Company Analysis - Hoffmann-La Roche
Tamiflu - not all plain sailing
Another groundbreaking achievement for Roche away
from its leading antibody portfolio was the launch of
oseltamivir phosphate (Tamiflu), the first orally-active
neuraminidase inhibitor for the treatment of influenza.
It inhibits all influenza A and B neuraminidase subtypes,
preventing the emergence of progeny virions from
infected cells, and thus the spread of the virus. 
It has
been widely used in both the treatment and prophylaxis
of influenza, and partly due to stockpiling of the drug
that occurred following the international concerns
about a coming avian (H5N1) 'flu pandemic, had
blockbuster sales, reaching CHF2.63bn in 2006.
Although oseltamivir is designed to be active against
influenza strains including H5N1, there is limited
evidence to show its efficacy against this strain in
humans. This is due primarily to the rarity and
geographically dispersed occurrence of avian influenza
and the fact that in the few cases where it has been
used, the drug was administered more than 48 hours
after 'flu symptoms were presented - too late to have
the greatest effect. In light of this, Roche is currently
conducting further clinical research to determine its
efficacy against avian influenza in humans.

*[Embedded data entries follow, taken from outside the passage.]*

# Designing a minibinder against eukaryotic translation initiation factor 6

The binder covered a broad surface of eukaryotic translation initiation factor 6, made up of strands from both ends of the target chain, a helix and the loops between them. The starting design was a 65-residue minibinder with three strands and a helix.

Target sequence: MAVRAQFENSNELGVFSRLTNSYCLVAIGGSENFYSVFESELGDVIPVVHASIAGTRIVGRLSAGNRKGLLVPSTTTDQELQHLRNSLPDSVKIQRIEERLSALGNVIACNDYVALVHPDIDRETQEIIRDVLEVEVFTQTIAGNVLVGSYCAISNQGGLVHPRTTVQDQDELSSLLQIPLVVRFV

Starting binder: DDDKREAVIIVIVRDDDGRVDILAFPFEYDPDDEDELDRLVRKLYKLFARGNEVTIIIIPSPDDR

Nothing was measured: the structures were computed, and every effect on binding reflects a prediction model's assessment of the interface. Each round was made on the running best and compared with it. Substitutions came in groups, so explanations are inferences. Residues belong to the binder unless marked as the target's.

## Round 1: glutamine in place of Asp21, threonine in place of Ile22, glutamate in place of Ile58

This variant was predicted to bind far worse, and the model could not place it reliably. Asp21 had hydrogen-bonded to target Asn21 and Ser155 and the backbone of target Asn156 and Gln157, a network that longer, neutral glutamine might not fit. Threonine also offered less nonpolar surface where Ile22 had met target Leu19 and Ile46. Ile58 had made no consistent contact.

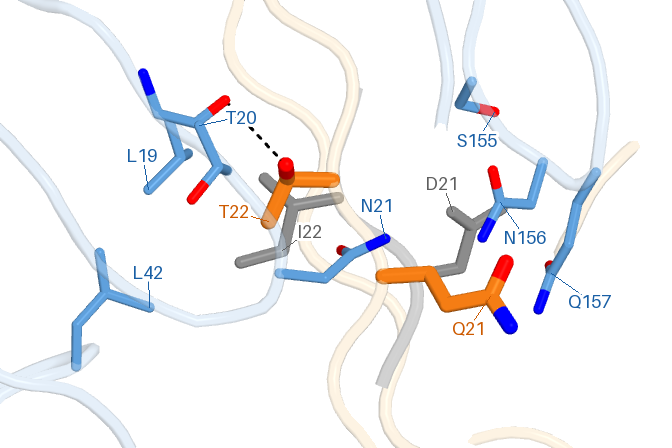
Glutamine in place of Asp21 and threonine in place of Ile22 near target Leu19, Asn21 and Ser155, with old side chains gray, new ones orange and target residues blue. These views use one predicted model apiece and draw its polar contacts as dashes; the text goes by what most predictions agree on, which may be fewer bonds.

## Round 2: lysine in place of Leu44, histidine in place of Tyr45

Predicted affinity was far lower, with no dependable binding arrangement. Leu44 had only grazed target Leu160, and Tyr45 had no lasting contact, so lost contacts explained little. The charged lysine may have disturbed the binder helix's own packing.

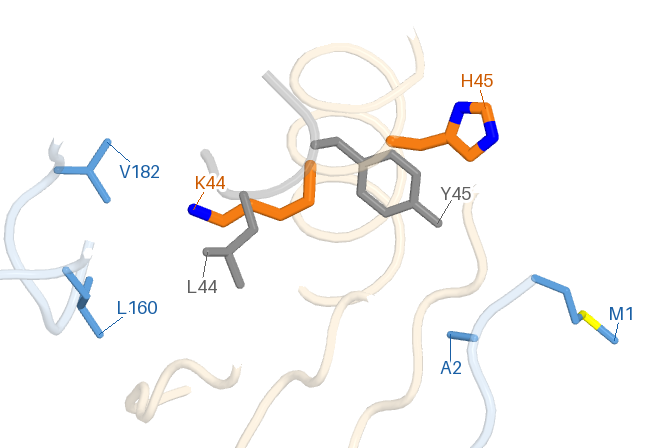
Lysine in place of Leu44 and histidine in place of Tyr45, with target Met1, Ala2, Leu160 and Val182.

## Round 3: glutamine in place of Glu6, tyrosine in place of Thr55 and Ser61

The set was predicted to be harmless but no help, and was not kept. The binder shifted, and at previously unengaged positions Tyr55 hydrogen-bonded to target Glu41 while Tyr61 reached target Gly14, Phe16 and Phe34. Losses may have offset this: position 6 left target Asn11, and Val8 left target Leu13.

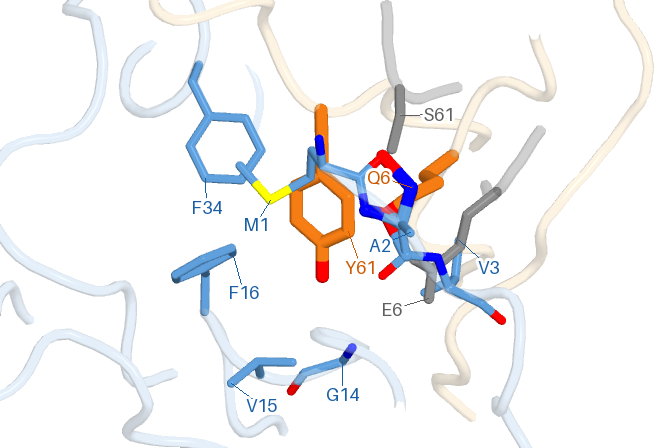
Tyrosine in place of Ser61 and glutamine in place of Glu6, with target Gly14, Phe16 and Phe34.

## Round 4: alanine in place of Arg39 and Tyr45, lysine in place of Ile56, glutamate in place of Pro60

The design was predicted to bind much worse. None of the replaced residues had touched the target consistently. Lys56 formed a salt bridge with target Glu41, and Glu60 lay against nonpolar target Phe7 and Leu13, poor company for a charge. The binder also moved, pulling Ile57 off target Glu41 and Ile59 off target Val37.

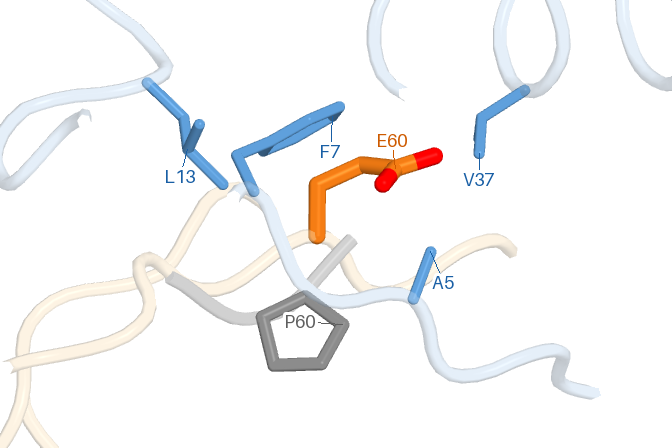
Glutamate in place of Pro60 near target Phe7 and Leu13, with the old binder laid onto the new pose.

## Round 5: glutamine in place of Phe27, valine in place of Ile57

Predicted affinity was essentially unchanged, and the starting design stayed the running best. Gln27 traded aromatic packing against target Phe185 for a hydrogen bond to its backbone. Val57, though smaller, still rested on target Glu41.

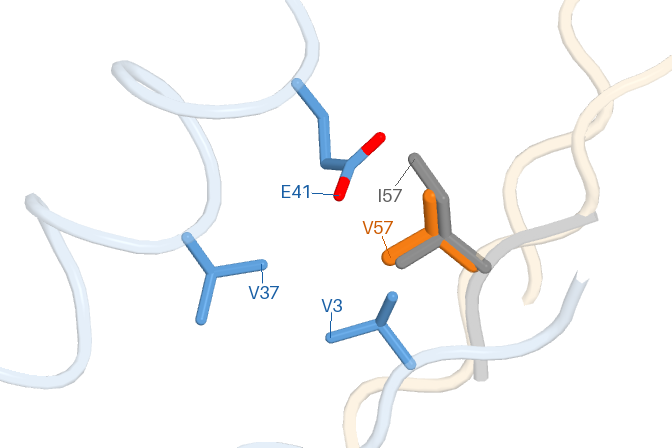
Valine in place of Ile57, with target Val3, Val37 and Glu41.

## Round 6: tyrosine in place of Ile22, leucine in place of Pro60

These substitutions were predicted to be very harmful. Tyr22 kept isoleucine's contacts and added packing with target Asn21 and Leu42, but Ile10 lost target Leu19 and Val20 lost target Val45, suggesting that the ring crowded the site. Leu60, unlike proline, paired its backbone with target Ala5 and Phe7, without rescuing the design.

Recent data has led to some serious concerns regarding Tamiflu. In Japan, where the drug is most widely used, there have been reports of serious neuropsychiatric adverse events in children and adolescents, such as self-harm and increased risk of suicide. This has led to label warnings being added in Canada and the US, and a warning by the Japanese Ministry of Health against use in patients aged 10-19 years, although no causal link between the adverse events and oseltamivir has yet been established. A US FDA paediatric advisory committee met on 27th November to review the relevant information on these neuropsychiatric events, and Roche has now agreed to include a stronger warning label on the product.
A pipeline for survival
Although Roche is working towards bringing new and innovative drugs to the market, the majority of its ten major marketing applications and seven major regulatory approvals in the first half of 2007 were for additional indications or further markets for previously launched drugs. Nevertheless, the approvals of bevacizumab (Avastin) in the EU for first-line metastatic breast cancer, a lower strength capsule formulation of oseltamivir (Tamiflu) for paediatric use in the US, and erlotinib (Tarceva) for advanced pancreatic cancer in the EU are important achievements for Roche, with sales resulting from use in additional indications and markets providing the financial basis for Roche to develop its pipeline to full maturity.
In pursuit of "extending patients' lives and improving their health and quality of life", Roche is - indeed, must be - a research-intensive company, and its financial strength goes a long way to support its R&D expenditure, which in 2006 represented 17.7% of sales. In addition to the revenues Roche receives from sales of its launched drugs, and the significant growth in sales brought about by obtaining approvals for these drugs in additional indications, Roche has an R&D pipeline which is geared to maintain this stability and eventually support future product launches (Graph 3).